Hay algo de apocalipsis en la guerra civil; se mezclan todas las brumas de lo desconocido con esos incendios fieros; las revoluciones son esfinges, y quienquiera haya pasado por una barricada cree que ha pasado por un sueño.
Lo que se siente en lugares así ya lo hemos indicado al hablar de Marius, y hemos de ver sus consecuencias; es más que la vida y menos que la vida. Cuando alguien sale de una barricada, no sabe ya qué ha visto en ella. Se ha portado de forma terrible y lo ignora.
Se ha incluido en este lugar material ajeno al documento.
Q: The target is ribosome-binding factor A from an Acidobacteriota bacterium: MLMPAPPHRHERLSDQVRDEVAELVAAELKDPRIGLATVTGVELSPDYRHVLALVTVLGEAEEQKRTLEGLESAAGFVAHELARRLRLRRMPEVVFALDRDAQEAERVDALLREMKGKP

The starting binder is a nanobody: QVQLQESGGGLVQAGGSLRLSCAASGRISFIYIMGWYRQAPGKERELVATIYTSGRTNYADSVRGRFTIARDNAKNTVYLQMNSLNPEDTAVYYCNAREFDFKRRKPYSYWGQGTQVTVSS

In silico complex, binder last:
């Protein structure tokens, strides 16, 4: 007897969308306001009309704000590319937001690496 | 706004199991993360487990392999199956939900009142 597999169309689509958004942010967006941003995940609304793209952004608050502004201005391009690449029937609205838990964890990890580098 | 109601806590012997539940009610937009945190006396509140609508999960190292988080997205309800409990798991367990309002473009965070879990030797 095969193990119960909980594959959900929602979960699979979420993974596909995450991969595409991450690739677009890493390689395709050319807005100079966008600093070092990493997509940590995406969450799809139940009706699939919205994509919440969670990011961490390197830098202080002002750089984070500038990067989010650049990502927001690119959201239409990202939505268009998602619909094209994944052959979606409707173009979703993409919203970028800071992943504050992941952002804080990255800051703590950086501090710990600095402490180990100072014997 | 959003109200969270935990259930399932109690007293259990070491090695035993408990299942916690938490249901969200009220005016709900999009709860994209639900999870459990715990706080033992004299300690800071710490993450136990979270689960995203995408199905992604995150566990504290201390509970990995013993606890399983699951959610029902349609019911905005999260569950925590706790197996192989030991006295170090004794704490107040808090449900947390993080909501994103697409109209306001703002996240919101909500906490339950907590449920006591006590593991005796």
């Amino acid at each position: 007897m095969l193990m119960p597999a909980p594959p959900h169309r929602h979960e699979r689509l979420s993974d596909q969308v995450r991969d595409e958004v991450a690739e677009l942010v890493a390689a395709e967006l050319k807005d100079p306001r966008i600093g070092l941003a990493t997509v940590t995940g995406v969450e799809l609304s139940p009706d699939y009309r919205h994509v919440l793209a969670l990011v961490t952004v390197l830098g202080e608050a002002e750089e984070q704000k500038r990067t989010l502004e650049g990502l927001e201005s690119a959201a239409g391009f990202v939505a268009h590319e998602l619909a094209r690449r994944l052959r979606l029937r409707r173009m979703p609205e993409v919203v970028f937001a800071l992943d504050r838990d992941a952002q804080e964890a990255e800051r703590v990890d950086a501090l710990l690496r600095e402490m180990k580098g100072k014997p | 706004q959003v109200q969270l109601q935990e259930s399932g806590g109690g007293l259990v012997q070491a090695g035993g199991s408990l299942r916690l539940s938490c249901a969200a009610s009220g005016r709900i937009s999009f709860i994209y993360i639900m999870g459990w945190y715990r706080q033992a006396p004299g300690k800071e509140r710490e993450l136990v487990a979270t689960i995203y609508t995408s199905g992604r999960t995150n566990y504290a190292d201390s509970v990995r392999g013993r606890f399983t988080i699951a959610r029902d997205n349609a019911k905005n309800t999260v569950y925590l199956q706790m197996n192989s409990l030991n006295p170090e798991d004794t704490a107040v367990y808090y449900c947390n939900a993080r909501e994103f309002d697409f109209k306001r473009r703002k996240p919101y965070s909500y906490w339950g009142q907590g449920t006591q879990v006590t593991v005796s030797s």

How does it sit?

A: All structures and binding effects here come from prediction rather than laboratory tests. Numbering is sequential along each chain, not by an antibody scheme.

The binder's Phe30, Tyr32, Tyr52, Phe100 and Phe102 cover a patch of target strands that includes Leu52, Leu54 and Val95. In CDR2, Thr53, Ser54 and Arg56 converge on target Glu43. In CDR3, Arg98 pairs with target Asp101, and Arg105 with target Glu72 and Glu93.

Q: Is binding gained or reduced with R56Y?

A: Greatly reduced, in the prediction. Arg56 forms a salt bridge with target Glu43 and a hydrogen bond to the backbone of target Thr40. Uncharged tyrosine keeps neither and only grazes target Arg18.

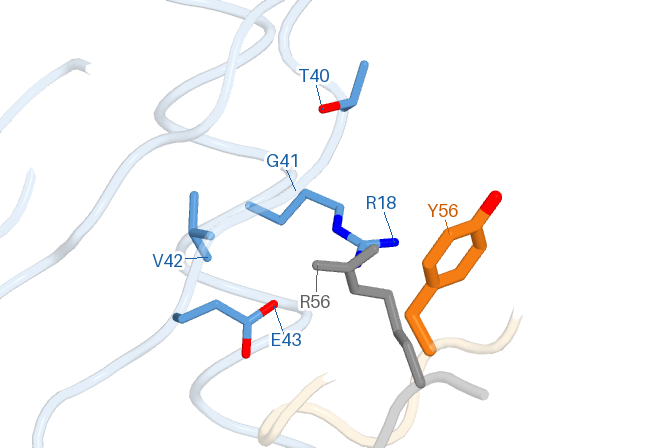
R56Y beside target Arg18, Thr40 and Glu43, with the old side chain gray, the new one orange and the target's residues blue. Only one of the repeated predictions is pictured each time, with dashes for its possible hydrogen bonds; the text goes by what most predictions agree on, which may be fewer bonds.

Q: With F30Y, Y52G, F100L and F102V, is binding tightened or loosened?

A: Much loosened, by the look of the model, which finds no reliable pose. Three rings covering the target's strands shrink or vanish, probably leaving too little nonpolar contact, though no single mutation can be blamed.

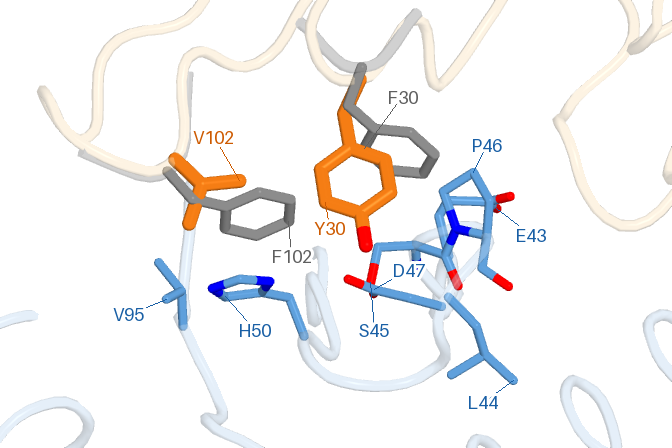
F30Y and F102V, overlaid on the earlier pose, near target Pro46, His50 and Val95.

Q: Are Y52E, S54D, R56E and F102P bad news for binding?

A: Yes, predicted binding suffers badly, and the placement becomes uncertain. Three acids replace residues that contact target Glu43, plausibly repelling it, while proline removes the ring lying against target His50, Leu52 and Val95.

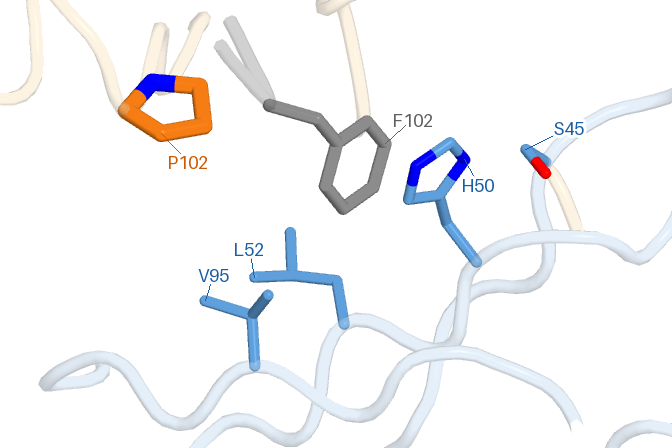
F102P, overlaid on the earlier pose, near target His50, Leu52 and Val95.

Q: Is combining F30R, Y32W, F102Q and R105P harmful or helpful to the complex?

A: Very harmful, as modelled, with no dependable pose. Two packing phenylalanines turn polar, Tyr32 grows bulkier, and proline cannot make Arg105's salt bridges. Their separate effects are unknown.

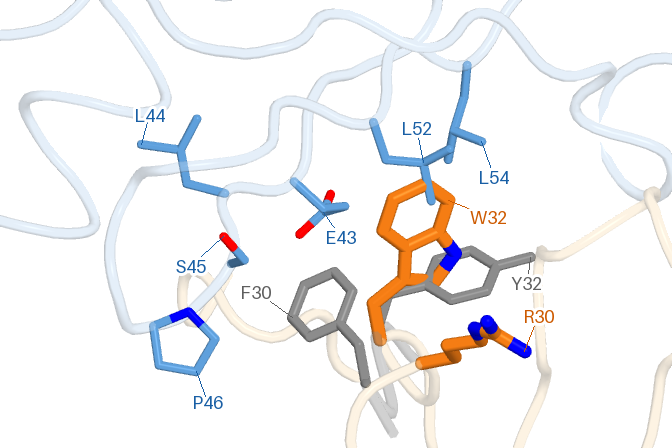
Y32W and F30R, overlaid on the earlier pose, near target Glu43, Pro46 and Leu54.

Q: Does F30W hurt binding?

Ha tenido en torno ideas combatientes con rostro humano; ha tenido metida la cabeza en una luz de porvenir. Había cadáveres tendidos y fantasmas de pie. Las horas eran colosales y parecían horas de eternidad. Ha vivido en la muerte. Han pasado sombras. ¿Quiénes eran? Ha visto manos en las que había sangre; había un ruido ensordecedor espantoso; había también un silencio horrible; había bocas abiertas que gritaban y otras bocas abiertas que callaban; estaba dentro de un humo y quizá dentro de una oscuridad nocturna. Es como si hubiera tocado el rezumar siniestro de las profundidades desconocidas; se mira uno algo rojo que tiene en las uñas. Ya no recuerda qué es.
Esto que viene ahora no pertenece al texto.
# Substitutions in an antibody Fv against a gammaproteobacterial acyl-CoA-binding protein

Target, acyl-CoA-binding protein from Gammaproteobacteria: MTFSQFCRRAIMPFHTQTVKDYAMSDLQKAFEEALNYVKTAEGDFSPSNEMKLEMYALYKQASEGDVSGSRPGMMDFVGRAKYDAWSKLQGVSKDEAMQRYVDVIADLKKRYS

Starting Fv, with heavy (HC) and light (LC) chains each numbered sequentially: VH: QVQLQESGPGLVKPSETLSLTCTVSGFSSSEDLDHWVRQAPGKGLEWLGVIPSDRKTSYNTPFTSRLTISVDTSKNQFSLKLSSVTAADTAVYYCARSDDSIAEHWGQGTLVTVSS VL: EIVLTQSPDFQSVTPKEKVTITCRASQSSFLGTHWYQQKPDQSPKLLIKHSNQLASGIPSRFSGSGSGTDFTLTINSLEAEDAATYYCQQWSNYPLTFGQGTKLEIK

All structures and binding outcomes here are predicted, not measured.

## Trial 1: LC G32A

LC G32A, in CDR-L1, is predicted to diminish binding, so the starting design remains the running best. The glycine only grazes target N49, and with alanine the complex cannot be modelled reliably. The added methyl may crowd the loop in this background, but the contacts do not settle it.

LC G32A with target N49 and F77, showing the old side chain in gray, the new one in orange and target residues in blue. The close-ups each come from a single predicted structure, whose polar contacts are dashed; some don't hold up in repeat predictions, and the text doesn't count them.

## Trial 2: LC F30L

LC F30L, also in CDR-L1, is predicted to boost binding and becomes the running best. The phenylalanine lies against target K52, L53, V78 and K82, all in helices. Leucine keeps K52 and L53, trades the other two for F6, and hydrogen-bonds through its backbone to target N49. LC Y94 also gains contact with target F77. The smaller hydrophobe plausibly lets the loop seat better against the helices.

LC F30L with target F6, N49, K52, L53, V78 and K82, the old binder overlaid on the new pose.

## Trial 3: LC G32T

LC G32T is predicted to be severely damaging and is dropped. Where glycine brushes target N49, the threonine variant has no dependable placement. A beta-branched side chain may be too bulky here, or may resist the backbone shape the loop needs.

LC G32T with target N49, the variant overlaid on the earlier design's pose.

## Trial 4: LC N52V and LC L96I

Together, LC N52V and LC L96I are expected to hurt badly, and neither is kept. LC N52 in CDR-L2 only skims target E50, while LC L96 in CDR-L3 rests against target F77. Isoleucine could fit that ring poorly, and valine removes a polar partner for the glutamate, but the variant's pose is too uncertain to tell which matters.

Regresemos a la calle de La Chanvrerie.
De repente, entre dos descargas, se oyó un sonido distante: estaba dando una hora.
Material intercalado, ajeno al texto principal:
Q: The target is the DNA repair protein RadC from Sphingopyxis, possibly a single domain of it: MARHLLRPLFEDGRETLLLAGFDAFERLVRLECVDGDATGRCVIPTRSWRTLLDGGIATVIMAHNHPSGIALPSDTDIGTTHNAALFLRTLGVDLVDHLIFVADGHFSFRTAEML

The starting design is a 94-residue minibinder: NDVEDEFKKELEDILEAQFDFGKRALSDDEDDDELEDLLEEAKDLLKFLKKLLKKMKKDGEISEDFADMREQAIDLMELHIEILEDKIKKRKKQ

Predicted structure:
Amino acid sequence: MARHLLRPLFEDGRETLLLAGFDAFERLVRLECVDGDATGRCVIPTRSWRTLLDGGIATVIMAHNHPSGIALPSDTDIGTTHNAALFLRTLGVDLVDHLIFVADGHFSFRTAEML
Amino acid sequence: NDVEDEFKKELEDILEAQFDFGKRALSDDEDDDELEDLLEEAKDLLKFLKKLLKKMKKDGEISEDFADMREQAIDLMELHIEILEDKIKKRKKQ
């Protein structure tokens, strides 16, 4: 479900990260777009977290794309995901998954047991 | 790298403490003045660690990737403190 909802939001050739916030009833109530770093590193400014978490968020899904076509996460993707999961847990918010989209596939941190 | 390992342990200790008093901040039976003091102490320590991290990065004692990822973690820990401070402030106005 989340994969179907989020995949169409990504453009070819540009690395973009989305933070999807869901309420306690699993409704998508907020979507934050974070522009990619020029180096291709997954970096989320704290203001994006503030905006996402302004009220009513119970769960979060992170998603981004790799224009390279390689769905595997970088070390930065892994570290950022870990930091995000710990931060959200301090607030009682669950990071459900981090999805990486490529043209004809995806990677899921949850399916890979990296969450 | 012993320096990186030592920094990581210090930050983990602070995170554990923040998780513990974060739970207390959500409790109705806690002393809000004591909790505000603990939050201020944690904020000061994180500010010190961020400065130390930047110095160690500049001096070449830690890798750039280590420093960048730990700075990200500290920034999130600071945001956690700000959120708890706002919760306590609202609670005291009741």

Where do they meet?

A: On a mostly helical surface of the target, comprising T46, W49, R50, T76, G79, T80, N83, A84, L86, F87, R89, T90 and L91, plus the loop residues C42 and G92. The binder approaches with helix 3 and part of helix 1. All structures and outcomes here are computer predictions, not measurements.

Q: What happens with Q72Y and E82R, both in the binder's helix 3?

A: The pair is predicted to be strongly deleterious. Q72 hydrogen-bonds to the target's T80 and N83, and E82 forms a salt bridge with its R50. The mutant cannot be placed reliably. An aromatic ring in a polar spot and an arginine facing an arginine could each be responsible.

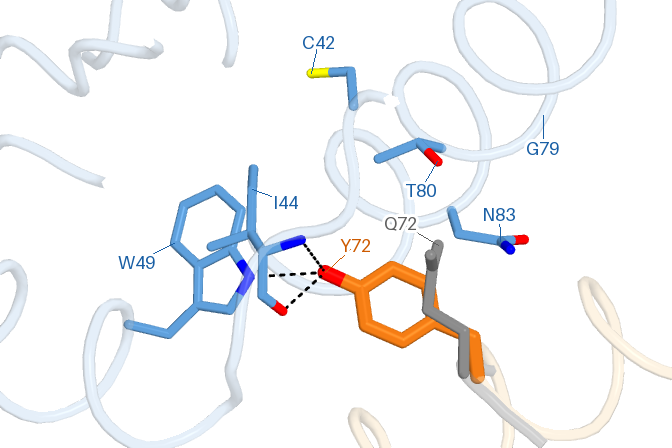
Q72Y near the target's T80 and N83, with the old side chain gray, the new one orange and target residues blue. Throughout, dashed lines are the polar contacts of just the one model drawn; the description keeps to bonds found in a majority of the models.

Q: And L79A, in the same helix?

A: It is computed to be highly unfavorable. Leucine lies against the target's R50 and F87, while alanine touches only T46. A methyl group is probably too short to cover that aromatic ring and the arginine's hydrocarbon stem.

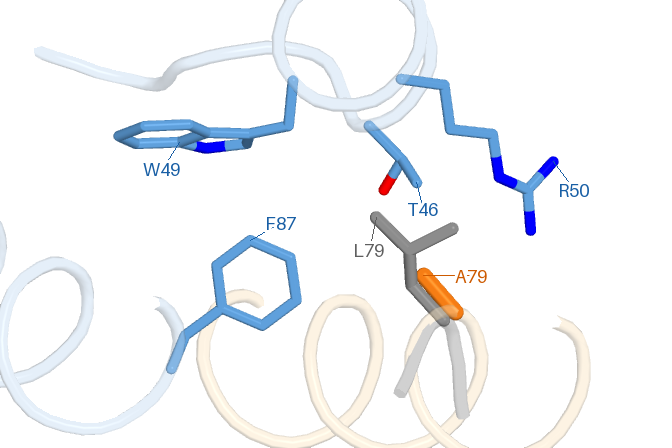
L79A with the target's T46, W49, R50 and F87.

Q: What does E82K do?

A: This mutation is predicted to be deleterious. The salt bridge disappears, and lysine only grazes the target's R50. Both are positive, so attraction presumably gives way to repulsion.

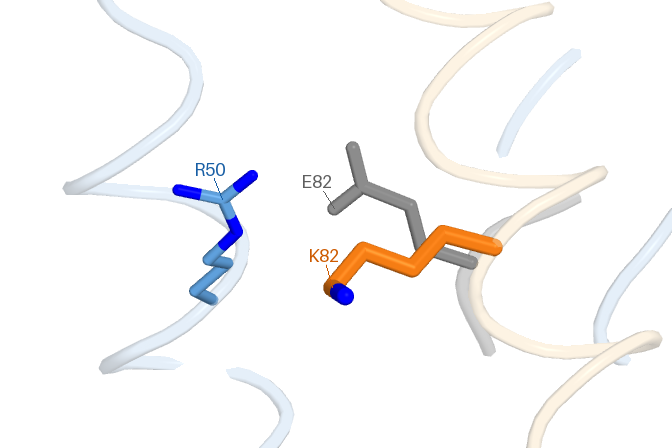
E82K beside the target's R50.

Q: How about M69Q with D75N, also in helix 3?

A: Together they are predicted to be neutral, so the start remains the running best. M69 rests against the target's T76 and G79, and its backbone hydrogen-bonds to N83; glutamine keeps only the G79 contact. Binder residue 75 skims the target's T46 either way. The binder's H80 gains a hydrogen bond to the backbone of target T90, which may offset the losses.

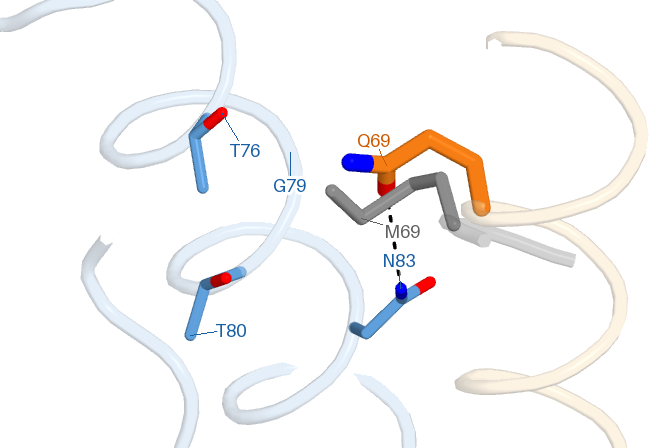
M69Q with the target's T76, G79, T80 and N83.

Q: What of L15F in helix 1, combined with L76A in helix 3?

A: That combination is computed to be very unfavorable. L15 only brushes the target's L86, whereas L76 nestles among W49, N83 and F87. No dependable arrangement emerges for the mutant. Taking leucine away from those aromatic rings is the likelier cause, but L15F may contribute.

—Son las doce —dijo Combeferre.
No había acabado de dar la hora y ya se erguía Enjolras en lo alto de la barricada para lanzar este clamor tonante:
—Meted adoquines en la casa. Colocadlos en el repecho de la ventana del primero y de las ventanas de la buhardilla. La mitad de los hombres a los fusiles, y la otra mitad, a los adoquines. No hay que perder un minuto.
Un pelotón de bomberos y zapadores, con el hacha al hombro, acababa de aparecer en formación de combate en el extremo de la calle.
No podía ser sino la cabeza de una columna; y ¿de qué columna? De la columna de ataque, por descontado; los bomberos y zapadores a cuyo cargo corría derribar la barricada precedían siempre a los soldados a cuyo cargo corría trepar por ella.
No cabía duda de que estaba a punto de llegar ese momento que el señor de Clermont-Tonnerre llamaba, en 1822, «el empujón».
Cumplieron la orden de Enjolras con la premura pertinente, propia de los barcos y las barricadas, los dos únicos escenarios de combate de los que es imposible evadirse. En menos de un minuto, subieron al primer piso y al desván las dos terceras partes de los adoquines que Enjolras había mandado apilar a la puerta de Corinthe; y, antes de que transcurriera el segundo minuto, esos adoquines, diestramente colocados unos encima de otros, tapiaban hasta media altura la ventana del primero y los tragaluces abuhardillados. Por unos cuantos intervalos, que había previsto cuidadosamente Feuilly, el constructor en jefe, podían asomar los cañones de los fusiles. Fue tanto más fácil armar así las ventanas cuanto que había cesado la metralla. Las dos piezas disparaban ahora balas al centro de la muralla para agujerearla y abrir, si es que era posible, una brecha para el asalto.
Cuando ya estuvieron en su sitio los adoquines destinados a la defensa suprema, Enjolras mandó llevar al primer piso las botellas que había metido debajo de la mesa en la que estaba Mabeuf.